The method is well-documented, such as this (excellent) Youtube tutorial, but the overall design intent is different: rather than producing accurate terrains for a digital reconstruction, the modeller focuses on getting “cool landscapes” for graphic art, video games etc. You can watch the video, of course, but the general steps are:
- Acquire a geoTIFF of the area, which in my case was filtered LiDAR data of several data tiles patched together. There were some oddities in the data set that required fixing the coordinate system between QGIS and ArcGIS (handled by someone else, thankfully).
- In Blender, create a plane and apply the subdivision modifiers and then the displacement modifiers, with the later using your geoTIFF as the reference image.

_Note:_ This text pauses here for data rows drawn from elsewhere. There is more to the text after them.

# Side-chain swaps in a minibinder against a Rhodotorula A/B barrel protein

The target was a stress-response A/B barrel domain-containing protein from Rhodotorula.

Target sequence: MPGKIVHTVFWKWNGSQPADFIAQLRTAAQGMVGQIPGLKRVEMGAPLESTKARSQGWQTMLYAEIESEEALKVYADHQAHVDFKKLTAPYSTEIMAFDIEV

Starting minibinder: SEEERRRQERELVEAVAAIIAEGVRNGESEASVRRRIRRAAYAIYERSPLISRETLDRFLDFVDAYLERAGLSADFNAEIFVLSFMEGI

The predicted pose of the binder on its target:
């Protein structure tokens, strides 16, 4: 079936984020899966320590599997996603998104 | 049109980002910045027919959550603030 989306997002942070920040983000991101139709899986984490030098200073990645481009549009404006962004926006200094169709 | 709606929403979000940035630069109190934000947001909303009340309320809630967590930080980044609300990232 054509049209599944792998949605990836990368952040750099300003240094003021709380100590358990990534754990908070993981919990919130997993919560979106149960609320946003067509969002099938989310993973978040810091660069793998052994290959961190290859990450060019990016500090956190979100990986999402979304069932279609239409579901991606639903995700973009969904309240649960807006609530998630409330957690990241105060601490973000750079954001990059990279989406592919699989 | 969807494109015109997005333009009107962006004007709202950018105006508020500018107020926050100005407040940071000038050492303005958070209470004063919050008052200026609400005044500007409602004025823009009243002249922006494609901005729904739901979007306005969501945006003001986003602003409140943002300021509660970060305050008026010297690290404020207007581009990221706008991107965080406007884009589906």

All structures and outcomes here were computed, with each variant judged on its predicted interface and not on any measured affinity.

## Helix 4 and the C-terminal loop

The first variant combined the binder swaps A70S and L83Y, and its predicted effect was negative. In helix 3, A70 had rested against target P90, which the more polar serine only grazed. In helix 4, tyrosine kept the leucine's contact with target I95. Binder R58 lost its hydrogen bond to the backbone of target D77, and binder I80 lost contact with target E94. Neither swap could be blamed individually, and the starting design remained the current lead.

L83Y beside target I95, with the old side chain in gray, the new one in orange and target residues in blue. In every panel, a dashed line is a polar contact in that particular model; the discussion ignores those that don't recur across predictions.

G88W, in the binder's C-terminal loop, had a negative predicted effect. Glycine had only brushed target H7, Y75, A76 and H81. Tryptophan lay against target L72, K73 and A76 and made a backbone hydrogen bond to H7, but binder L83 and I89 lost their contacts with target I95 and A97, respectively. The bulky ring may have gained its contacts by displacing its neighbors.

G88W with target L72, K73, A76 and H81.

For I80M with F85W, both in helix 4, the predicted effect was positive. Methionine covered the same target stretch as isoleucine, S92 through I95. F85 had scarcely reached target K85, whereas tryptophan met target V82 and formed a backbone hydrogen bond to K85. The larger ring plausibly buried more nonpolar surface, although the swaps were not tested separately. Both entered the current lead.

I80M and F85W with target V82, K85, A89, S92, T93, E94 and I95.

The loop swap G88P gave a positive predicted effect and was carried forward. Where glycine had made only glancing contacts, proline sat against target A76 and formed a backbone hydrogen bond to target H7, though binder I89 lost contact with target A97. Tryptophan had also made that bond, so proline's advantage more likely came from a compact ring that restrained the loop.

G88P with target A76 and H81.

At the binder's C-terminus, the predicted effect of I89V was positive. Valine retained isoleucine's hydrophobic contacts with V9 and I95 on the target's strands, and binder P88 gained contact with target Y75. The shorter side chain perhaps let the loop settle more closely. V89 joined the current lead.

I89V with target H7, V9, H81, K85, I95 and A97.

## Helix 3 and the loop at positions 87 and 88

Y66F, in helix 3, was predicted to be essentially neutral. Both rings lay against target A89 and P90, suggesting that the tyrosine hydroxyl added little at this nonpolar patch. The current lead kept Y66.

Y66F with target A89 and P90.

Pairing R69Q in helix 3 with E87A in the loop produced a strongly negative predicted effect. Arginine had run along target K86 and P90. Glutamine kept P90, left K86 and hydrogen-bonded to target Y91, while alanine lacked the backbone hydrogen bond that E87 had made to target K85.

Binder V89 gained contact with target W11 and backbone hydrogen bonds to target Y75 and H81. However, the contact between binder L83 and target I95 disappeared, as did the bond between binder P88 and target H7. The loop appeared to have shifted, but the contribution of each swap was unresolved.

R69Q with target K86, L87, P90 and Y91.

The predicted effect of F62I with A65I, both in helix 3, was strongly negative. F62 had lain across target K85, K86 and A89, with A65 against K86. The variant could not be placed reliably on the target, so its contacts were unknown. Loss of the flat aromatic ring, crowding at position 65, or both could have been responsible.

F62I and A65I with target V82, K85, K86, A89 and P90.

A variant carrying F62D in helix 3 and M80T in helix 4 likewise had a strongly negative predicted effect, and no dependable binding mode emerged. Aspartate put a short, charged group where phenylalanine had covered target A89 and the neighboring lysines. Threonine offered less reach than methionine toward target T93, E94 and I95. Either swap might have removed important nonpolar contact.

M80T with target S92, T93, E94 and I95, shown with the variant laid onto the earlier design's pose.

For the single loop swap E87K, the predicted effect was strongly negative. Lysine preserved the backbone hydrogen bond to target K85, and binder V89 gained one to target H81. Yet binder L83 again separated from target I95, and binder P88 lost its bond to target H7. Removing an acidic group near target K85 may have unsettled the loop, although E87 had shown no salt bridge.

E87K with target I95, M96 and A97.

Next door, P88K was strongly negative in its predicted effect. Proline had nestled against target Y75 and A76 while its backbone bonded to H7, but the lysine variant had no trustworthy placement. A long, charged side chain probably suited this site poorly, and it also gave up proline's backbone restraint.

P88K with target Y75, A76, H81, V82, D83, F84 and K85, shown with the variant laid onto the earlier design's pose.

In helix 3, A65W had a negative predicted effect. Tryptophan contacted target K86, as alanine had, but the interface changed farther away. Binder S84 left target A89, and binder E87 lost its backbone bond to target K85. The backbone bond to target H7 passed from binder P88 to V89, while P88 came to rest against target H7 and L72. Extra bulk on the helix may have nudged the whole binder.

- Decrease the strength of the displacement modifier until the landscape looks kind of right. (This makes the scientist in me shudder.)

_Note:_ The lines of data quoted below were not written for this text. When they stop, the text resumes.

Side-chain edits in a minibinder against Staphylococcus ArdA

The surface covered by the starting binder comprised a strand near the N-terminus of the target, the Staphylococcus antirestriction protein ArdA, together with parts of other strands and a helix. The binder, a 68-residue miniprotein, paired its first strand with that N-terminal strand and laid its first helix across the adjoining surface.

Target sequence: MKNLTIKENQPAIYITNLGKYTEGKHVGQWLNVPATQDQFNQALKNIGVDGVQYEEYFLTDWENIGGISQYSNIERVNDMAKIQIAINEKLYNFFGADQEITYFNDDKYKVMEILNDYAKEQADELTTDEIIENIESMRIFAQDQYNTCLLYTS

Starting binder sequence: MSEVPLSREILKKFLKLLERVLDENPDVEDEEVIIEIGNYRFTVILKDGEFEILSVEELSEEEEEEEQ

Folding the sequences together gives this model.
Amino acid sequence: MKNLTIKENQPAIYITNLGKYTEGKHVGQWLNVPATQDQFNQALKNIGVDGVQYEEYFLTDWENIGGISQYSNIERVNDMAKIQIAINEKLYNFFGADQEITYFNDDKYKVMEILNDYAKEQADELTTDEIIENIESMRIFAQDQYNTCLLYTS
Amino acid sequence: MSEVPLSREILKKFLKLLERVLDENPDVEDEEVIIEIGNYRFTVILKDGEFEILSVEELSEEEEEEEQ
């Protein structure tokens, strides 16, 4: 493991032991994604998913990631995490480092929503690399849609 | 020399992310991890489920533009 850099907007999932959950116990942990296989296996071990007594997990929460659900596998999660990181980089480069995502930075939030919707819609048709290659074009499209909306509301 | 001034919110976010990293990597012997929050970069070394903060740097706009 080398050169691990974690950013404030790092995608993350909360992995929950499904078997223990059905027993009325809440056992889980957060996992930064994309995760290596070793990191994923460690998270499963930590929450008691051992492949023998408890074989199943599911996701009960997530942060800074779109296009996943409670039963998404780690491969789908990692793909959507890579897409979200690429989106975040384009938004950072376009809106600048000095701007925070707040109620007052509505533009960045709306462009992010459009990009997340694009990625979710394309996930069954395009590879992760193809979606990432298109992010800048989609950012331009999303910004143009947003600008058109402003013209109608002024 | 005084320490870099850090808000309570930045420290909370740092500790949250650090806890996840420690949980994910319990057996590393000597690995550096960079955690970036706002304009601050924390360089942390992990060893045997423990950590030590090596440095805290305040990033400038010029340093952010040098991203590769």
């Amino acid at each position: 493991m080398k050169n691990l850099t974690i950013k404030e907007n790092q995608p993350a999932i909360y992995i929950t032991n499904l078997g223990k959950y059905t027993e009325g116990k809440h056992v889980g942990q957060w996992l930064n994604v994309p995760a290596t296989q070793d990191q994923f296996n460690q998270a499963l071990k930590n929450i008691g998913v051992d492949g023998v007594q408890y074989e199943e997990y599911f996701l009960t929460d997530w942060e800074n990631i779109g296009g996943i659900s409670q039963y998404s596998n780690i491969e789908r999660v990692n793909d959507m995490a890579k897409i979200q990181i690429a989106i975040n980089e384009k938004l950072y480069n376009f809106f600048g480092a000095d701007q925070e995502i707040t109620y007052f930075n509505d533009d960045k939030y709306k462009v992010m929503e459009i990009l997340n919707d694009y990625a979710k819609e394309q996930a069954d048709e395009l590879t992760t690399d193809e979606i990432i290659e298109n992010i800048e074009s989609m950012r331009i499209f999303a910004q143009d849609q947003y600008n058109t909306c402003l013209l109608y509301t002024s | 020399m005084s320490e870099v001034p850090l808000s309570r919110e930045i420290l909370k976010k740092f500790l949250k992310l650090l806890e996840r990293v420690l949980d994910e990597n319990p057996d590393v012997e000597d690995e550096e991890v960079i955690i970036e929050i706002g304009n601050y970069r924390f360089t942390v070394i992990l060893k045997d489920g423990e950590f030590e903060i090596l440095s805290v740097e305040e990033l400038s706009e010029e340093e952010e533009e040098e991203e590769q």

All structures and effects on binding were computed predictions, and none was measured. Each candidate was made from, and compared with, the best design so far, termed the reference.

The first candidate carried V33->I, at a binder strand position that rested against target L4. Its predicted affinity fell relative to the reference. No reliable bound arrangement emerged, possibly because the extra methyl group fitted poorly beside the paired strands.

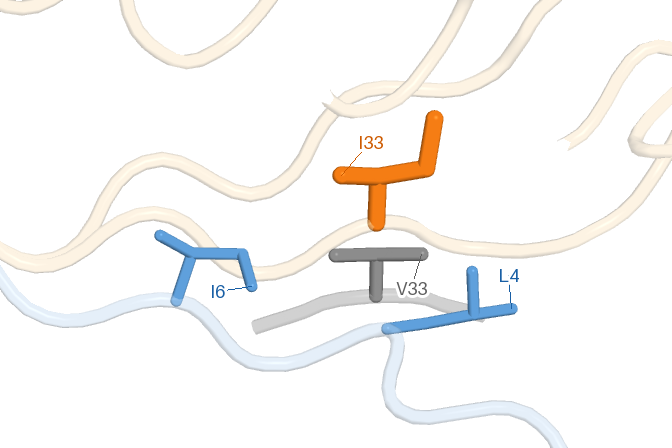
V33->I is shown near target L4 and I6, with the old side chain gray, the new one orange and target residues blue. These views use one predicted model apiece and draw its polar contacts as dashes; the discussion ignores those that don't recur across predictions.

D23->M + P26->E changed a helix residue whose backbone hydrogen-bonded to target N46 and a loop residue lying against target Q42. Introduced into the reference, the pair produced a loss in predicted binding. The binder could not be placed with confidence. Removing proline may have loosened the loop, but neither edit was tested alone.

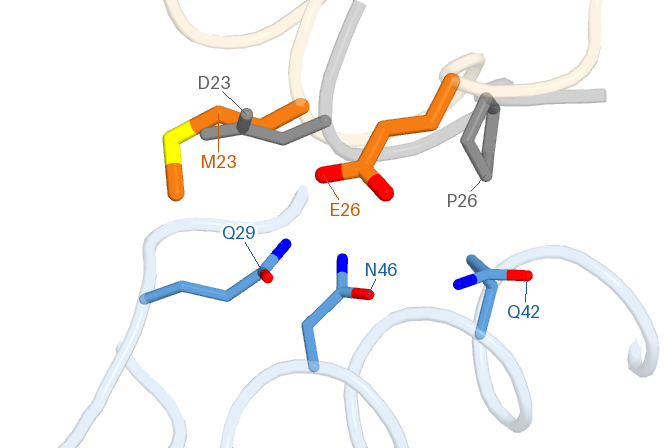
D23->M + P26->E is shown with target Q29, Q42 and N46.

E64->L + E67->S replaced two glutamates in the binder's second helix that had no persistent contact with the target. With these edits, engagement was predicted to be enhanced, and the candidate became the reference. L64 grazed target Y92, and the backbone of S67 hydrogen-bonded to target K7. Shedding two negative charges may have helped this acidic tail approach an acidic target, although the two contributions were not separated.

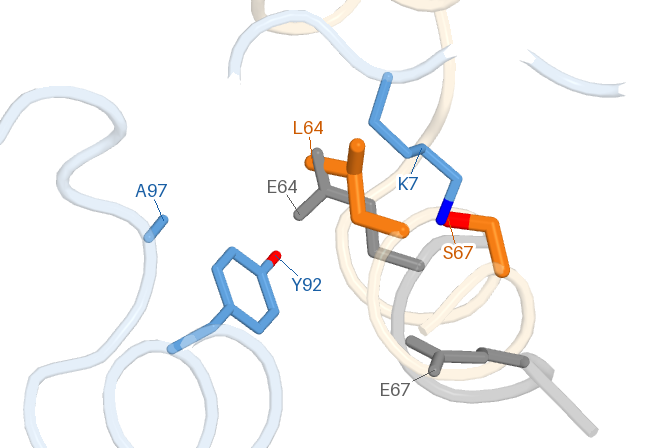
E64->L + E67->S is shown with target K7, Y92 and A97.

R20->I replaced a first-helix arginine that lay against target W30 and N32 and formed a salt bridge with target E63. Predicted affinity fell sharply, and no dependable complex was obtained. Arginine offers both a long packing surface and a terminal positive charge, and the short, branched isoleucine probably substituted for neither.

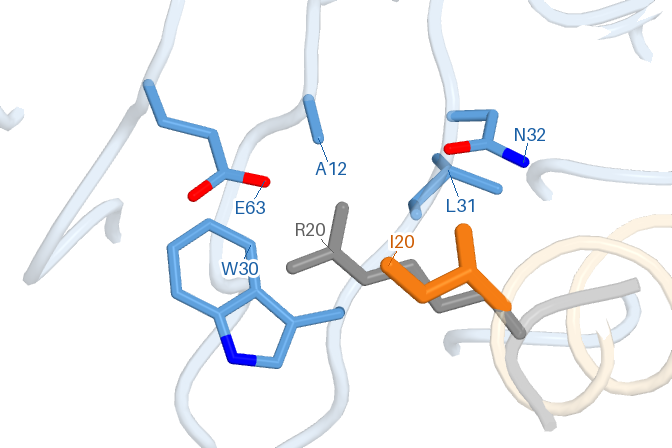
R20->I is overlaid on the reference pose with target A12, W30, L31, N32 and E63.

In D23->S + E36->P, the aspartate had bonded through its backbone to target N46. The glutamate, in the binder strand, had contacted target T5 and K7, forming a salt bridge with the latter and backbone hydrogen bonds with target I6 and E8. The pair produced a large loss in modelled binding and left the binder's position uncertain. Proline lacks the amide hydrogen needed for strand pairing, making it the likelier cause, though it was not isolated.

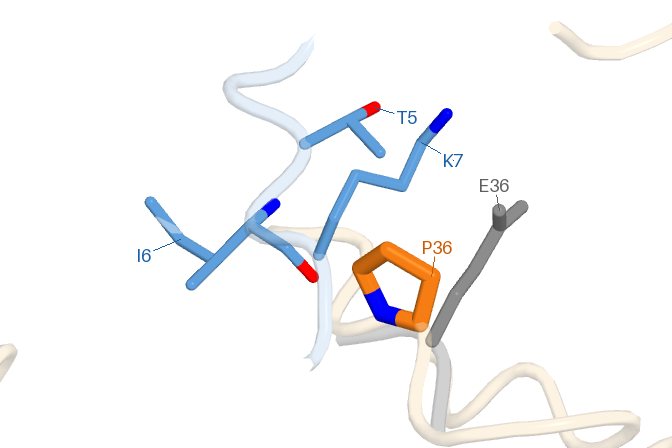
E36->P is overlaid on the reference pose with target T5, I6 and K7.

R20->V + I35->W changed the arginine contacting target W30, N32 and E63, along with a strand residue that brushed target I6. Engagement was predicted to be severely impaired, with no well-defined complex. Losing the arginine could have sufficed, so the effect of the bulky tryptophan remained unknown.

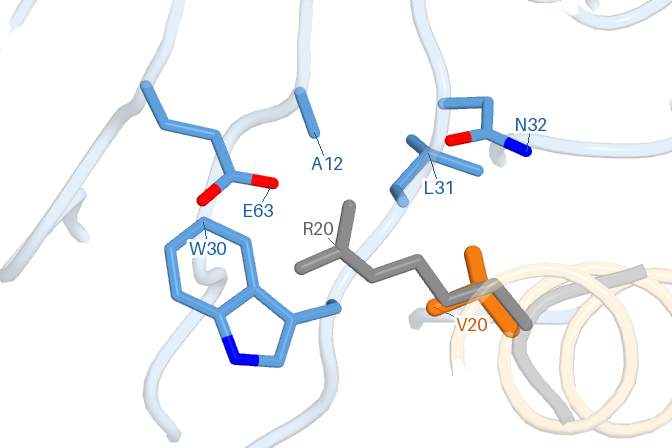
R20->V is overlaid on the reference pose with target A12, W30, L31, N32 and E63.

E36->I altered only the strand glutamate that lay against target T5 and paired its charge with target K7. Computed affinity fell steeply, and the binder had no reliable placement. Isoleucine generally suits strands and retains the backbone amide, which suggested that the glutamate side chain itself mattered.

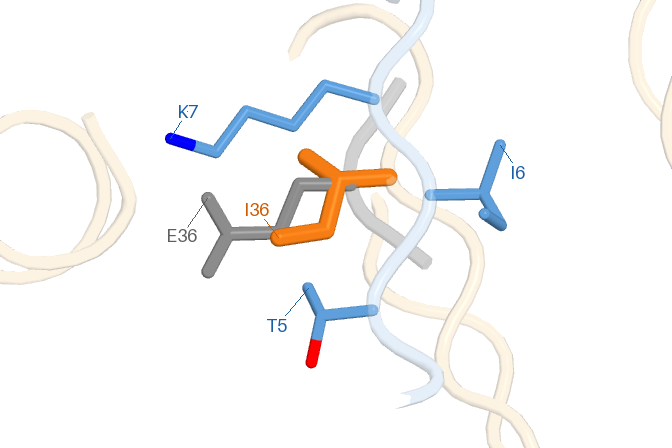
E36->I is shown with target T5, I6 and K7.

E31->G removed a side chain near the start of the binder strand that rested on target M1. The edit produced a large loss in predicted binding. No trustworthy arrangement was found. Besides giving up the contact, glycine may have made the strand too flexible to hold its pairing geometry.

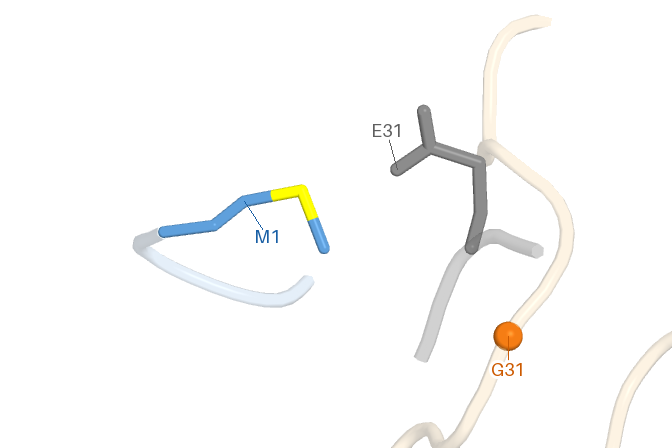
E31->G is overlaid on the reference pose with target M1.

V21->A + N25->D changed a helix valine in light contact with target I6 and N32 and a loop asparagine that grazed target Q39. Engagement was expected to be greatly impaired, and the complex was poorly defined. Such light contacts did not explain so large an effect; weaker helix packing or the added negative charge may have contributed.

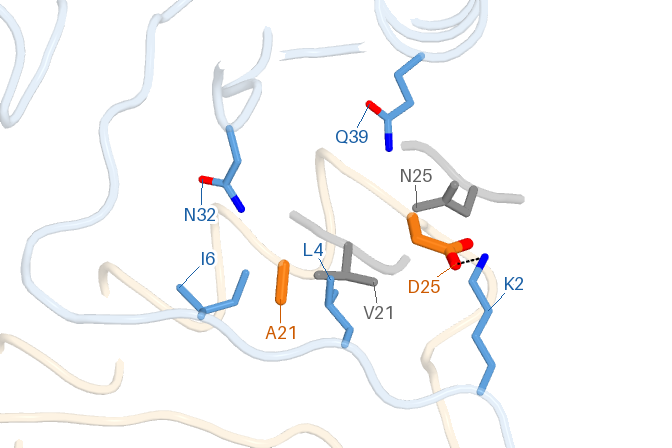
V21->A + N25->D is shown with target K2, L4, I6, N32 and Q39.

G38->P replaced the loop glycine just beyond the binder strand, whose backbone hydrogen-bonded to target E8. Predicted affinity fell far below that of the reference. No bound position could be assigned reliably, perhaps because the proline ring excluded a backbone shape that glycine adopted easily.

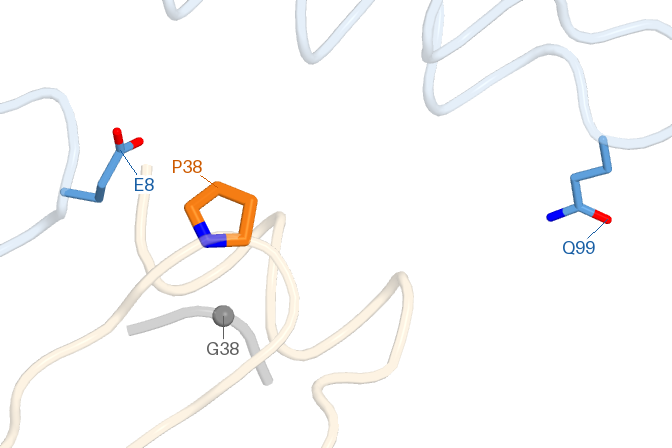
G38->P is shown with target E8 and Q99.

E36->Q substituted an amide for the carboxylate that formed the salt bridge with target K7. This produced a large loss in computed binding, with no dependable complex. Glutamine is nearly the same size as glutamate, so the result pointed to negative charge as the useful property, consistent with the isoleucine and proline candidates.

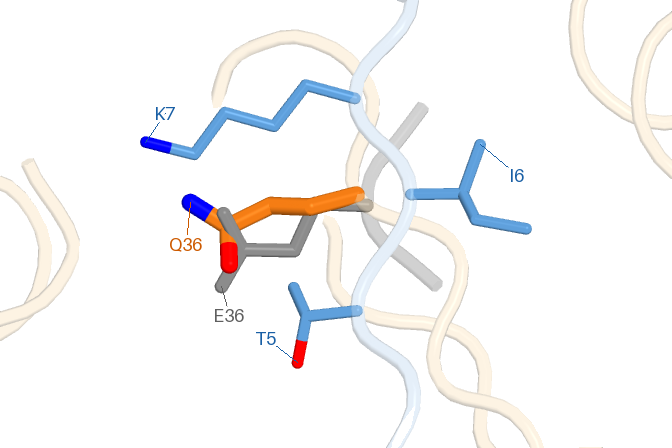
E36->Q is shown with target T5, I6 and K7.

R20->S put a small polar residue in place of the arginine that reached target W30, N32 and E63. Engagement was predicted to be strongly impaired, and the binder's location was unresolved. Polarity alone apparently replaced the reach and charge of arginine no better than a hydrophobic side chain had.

- Import the terrain into the “Enchanted Castle” file, rotate, and scale so that the structure fits roughly in the excavation footprint (as determined from the LiDAR data).
It looks good, and is probably good enough, but… is it right? To that end, I’m going to drop into Method 2. The method is going to be much the same, just with a different data set. Plus, I get to work with point clouds, and they are seriously cool. (In every archaeologist there is a poorly-hidden cartography fan.)
Method 2
The second method utilises LiDAR data from the USGS. On first blush, this had a number of advantages in that the data tile was a regular square and covered the area I needed, it was a manageable size, and it included all the data from the original scan: it wasn’t filtered to just the land surface. This will be useful later on.
Really, though, it’s not the method of getting the information into Blender rather than having a workflow that incorporates the data in ways that are informed by what you want to do with them. And here we can turn to the excellent tutorial by Jacob Scott of Heritage 4D, here.
Other than an additional step, the method is broadly the same with a couple of exceptions. First, Scott is taking the filtered LiDAR data into Unity, and, second, he’s filtering the data himself using ArcGIS. Unity has slightly less, uhm, “artistic” method of controlling the strength of the height map than Blender, but really it’s the same as Method 1.
The differences are in the approach. First, the scale is more controlled without having to patch together different LiDAR data tiles. This will make it easier on the Blender side by controlling the size of the plane and, therefore, linking it to the scale of the “Enchanted Castle.” Secondly, cutting this file down to something slightly more manageable will be easier with that known scale.
Of course, this could have been done with the first approach, too, but I worry about the different data sources and that coordinate system error. Lesson learned, though?